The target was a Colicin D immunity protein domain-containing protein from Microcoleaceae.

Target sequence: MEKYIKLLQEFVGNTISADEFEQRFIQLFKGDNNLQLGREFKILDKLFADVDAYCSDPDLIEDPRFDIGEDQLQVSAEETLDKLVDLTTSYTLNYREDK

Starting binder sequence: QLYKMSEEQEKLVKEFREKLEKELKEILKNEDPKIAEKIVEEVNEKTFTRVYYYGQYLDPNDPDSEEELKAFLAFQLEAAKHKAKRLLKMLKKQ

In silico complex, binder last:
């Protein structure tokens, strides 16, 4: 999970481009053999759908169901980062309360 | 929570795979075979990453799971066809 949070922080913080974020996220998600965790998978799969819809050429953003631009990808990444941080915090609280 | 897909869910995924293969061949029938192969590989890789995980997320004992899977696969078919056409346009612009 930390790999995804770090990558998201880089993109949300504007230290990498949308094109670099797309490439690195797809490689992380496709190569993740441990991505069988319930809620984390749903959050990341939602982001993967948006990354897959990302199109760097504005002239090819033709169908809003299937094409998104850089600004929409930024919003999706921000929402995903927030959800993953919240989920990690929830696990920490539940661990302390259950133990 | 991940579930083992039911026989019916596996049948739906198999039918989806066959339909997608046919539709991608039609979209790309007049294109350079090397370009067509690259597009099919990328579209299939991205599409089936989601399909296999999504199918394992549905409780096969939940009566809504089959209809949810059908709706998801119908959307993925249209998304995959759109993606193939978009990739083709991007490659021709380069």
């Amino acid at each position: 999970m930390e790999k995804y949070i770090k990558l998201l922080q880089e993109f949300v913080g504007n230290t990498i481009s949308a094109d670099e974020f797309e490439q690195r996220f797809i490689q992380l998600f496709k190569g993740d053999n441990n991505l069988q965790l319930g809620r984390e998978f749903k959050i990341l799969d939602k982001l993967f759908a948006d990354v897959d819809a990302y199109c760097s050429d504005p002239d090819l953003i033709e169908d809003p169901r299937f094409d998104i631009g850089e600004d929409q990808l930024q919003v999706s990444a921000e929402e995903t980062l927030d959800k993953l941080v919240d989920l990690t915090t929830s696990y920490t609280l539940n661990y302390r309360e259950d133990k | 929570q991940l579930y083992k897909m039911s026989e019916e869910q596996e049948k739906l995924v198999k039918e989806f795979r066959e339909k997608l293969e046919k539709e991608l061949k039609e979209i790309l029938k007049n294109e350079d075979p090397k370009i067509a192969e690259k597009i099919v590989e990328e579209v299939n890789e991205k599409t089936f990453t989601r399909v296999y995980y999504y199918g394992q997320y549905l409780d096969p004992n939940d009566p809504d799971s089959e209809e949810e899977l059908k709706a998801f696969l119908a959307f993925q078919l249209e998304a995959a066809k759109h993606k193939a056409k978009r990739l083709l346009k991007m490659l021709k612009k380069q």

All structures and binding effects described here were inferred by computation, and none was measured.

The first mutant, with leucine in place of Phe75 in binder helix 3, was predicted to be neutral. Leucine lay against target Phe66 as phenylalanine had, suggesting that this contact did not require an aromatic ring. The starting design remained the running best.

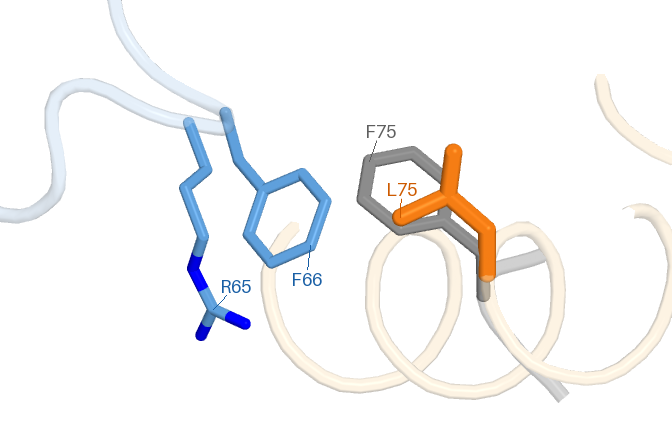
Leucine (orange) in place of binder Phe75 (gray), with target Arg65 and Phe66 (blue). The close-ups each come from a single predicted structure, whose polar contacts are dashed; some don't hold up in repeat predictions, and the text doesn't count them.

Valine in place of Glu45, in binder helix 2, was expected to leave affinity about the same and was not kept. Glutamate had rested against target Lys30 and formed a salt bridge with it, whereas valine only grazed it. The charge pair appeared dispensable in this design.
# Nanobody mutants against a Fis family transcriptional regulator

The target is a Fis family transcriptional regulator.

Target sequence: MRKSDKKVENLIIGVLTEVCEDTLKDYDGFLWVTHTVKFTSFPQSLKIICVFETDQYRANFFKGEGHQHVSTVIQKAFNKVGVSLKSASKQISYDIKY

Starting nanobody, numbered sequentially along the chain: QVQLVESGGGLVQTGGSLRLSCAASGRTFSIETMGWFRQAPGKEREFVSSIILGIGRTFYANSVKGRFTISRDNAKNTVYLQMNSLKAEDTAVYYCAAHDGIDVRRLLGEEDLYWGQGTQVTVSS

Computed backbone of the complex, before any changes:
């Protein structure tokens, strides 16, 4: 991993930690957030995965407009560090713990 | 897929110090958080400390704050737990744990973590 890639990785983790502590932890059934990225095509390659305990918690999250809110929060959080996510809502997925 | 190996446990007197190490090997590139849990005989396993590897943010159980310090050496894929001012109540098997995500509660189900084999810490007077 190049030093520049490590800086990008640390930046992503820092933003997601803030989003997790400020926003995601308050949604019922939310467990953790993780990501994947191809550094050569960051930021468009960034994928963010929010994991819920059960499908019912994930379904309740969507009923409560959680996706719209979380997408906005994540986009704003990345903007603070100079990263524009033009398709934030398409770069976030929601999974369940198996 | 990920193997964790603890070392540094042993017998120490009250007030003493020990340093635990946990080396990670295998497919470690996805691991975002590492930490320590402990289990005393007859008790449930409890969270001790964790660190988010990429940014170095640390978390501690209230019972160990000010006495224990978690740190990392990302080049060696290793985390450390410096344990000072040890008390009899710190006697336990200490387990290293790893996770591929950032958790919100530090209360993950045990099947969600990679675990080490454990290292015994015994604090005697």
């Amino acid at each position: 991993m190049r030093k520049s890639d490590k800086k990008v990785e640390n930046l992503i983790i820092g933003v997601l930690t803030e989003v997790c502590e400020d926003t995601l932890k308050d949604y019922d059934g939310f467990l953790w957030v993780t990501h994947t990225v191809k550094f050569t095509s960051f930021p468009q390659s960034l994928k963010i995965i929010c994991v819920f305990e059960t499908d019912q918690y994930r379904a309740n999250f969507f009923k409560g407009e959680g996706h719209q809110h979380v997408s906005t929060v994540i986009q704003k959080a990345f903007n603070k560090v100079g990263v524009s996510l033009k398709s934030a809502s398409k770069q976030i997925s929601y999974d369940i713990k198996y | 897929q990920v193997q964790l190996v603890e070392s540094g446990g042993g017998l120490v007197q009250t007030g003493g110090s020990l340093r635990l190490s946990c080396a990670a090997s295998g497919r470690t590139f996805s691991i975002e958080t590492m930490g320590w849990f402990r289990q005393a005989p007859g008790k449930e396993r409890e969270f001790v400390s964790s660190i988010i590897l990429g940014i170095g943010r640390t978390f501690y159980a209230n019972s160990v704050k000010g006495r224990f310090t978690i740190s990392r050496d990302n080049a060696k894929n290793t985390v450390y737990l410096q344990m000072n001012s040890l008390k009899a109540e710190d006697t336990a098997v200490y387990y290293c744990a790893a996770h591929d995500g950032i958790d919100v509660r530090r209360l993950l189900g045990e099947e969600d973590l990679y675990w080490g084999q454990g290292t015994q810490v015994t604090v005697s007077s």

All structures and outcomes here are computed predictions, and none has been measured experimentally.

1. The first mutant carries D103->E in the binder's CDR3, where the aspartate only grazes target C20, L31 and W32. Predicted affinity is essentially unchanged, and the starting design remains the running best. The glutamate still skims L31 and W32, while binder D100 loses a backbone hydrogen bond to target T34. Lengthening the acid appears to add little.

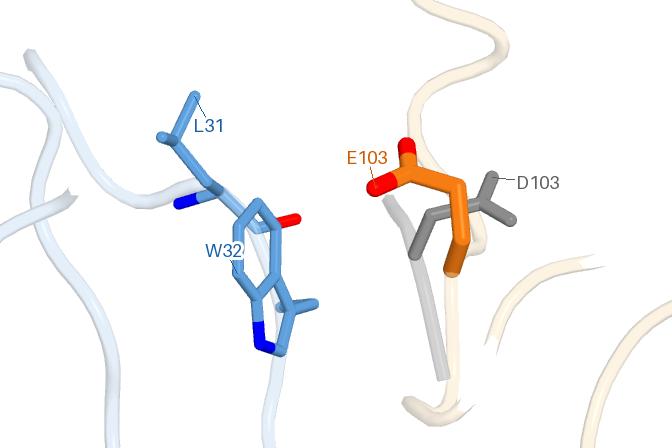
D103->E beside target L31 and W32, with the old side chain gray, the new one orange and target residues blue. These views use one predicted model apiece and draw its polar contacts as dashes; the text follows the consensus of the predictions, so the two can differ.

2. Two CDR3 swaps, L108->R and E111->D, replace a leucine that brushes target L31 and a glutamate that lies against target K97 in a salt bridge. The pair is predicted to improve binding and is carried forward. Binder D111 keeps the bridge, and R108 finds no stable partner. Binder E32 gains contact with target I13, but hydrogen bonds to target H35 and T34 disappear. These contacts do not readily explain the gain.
_ _ _
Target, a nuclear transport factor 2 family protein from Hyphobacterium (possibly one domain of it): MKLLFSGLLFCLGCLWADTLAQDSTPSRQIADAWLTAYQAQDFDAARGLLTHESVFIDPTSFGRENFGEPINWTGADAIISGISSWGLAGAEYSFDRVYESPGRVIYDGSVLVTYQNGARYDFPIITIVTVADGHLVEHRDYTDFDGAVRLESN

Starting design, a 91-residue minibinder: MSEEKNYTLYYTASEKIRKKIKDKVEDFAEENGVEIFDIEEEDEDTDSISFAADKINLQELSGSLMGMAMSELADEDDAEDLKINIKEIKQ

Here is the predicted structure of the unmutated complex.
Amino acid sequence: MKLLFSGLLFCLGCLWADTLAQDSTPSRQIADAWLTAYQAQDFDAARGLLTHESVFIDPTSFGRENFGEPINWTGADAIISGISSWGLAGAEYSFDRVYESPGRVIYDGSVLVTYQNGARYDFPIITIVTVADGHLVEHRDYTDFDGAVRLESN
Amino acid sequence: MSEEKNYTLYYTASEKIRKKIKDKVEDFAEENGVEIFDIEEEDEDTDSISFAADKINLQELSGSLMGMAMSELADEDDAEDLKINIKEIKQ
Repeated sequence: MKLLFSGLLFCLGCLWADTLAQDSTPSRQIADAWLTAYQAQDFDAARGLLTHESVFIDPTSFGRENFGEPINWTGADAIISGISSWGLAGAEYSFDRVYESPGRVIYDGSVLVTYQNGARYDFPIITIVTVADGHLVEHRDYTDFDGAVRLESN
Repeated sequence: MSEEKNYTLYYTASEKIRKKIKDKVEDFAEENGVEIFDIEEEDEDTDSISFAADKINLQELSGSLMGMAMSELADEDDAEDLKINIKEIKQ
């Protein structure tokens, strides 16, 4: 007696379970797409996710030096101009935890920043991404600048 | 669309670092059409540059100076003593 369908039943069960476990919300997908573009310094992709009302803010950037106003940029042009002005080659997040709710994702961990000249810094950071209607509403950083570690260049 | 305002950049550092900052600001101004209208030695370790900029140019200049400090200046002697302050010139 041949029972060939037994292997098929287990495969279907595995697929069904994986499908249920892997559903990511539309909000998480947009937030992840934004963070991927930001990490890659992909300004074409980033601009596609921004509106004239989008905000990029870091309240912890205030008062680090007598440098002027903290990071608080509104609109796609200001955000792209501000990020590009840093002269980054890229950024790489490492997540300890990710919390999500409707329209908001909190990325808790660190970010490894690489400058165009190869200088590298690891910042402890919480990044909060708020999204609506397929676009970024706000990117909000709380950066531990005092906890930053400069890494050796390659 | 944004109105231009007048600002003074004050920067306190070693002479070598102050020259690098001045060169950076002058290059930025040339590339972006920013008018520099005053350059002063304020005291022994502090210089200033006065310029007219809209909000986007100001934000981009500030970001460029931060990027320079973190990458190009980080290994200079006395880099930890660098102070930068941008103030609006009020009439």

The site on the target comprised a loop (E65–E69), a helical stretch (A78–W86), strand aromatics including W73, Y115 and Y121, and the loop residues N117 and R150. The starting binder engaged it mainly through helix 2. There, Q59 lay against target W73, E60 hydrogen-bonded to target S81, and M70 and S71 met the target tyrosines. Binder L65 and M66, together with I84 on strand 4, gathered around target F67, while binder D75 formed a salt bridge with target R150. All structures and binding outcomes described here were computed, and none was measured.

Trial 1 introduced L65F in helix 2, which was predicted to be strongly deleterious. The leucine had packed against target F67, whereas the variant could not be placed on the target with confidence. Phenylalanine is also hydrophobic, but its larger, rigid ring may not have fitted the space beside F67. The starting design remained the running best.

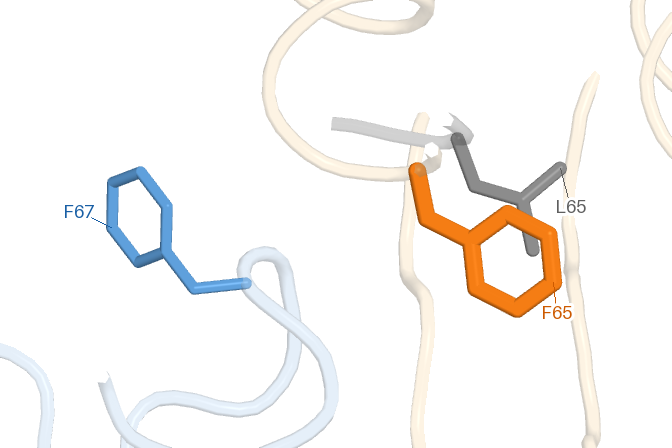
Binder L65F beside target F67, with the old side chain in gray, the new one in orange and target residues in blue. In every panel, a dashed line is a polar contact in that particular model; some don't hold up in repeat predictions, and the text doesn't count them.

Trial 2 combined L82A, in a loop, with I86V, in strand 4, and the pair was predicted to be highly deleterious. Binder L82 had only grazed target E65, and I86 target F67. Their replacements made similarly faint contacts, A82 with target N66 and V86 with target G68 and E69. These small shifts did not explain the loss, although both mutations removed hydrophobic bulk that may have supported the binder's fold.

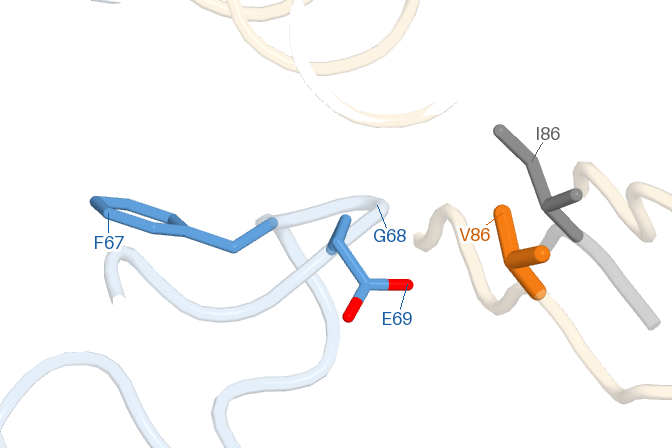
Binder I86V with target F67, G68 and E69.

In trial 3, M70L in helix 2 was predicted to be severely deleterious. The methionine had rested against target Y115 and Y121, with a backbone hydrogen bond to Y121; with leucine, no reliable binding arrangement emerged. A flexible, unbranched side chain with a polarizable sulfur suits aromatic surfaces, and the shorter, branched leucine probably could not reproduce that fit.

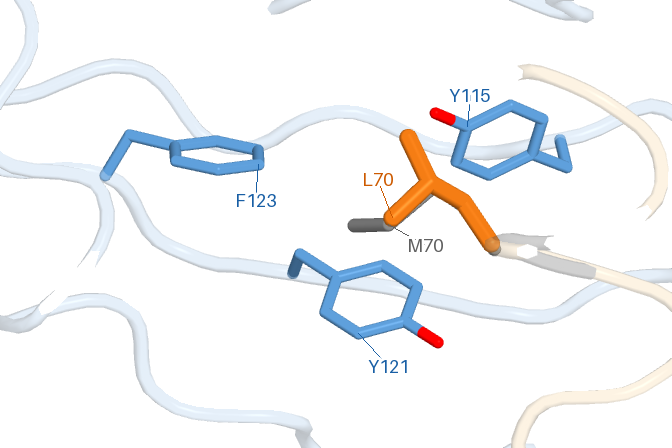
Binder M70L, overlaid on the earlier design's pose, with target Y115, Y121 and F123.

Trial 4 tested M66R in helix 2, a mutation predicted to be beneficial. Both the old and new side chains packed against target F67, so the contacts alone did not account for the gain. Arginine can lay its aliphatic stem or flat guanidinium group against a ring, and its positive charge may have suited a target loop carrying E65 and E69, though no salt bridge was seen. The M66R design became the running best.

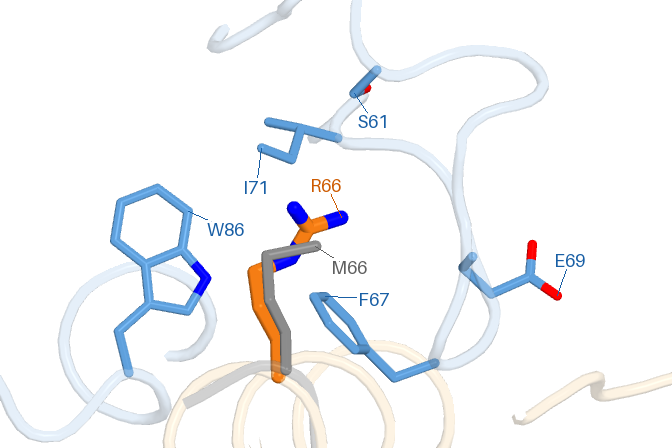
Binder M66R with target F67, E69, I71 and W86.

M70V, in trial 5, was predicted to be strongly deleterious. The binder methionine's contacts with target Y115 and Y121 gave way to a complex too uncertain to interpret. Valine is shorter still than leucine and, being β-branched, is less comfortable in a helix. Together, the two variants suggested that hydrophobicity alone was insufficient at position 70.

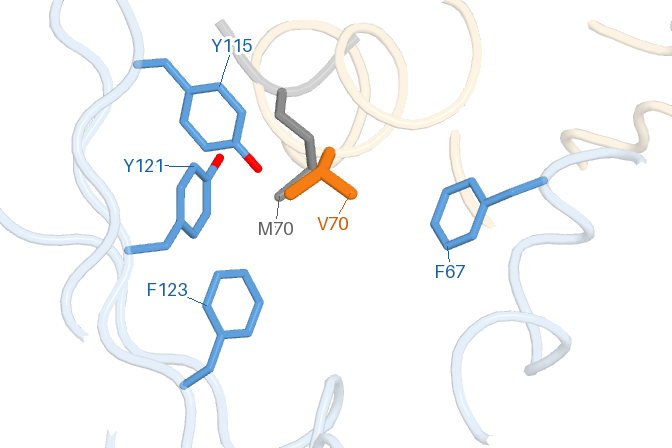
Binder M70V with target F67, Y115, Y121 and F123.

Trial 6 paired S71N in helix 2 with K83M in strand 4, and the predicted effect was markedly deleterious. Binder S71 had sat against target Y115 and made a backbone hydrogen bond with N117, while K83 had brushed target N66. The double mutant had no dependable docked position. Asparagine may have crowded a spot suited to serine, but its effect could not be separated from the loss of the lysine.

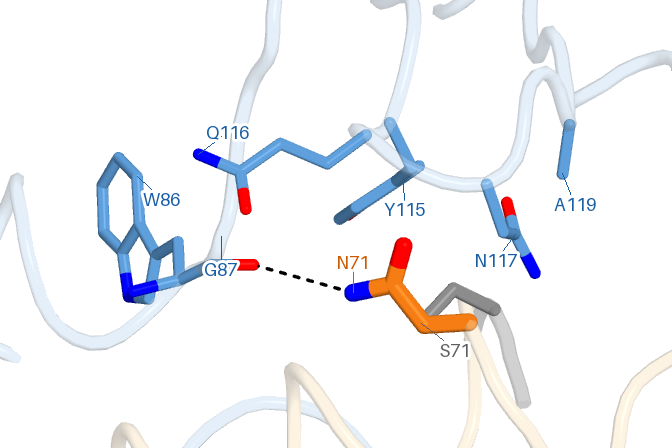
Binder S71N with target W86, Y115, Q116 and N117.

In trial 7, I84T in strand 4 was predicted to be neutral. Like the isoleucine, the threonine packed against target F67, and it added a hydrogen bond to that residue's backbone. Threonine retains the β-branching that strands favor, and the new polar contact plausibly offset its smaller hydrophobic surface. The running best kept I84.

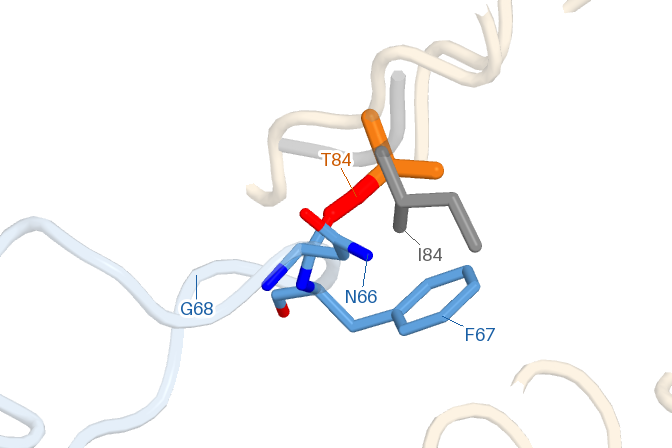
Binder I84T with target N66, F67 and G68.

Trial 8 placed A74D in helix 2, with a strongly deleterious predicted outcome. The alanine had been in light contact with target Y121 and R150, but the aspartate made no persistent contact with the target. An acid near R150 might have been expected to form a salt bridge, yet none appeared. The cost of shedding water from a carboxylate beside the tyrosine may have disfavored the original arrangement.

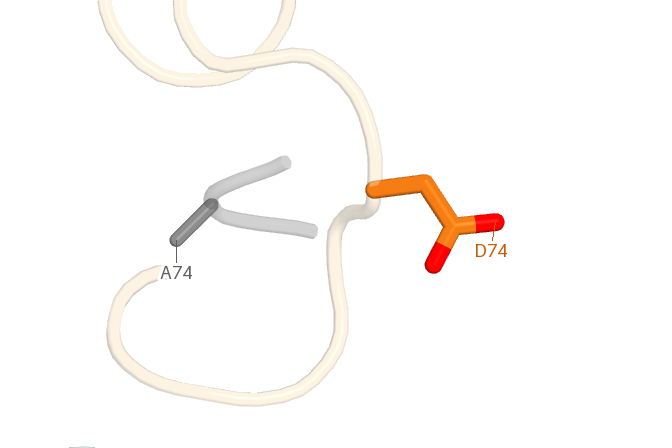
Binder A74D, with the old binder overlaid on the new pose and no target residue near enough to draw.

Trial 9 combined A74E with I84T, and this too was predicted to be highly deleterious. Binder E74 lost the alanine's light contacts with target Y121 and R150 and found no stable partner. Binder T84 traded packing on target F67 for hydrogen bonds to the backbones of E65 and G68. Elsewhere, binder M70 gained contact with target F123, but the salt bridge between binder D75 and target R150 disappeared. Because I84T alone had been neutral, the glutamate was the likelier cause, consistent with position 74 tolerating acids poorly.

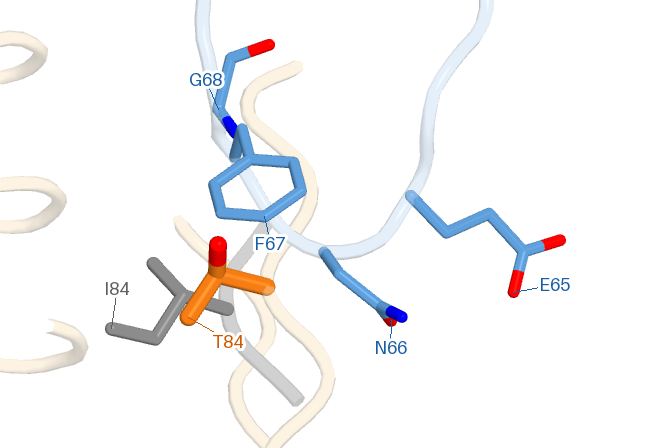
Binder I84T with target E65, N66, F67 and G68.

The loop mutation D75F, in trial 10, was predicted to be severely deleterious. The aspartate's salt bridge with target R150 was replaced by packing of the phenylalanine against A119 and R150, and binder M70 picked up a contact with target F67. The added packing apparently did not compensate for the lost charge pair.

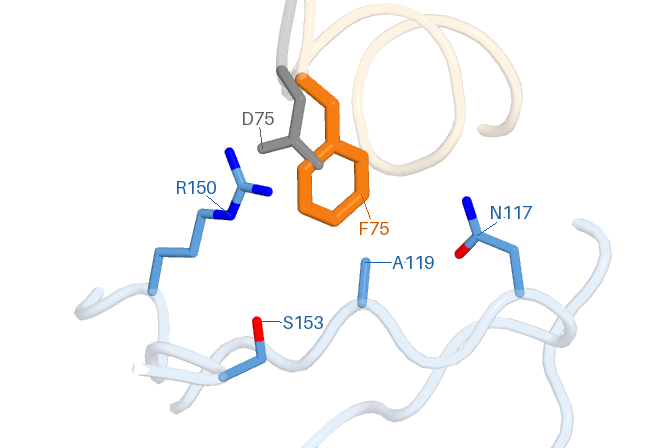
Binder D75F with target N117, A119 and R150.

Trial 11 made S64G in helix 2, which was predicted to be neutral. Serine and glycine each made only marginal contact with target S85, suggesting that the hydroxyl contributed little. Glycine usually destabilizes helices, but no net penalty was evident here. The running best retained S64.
_ _ _
→ Directions for this task:
What are the lines above from the one with "Trial 1 introduced" to the one with "Binder I86V with target F67, G68 and E69.", both included? Reproduce them exactly, without pictures.

→ Response:
Trial 1 introduced L65F in helix 2, which was predicted to be strongly deleterious. The leucine had packed against target F67, whereas the variant could not be placed on the target with confidence. Phenylalanine is also hydrophobic, but its larger, rigid ring may not have fitted the space beside F67. The starting design remained the running best.

Binder L65F beside target F67, with the old side chain in gray, the new one in orange and target residues in blue. In every panel, a dashed line is a polar contact in that particular model; some don't hold up in repeat predictions, and the text doesn't count them.

Trial 2 combined L82A, in a loop, with I86V, in strand 4, and the pair was predicted to be highly deleterious. Binder L82 had only grazed target E65, and I86 target F67. Their replacements made similarly faint contacts, A82 with target N66 and V86 with target G68 and E69. These small shifts did not explain the loss, although both mutations removed hydrophobic bulk that may have supported the binder's fold.

Binder I86V with target F67, G68 and E69.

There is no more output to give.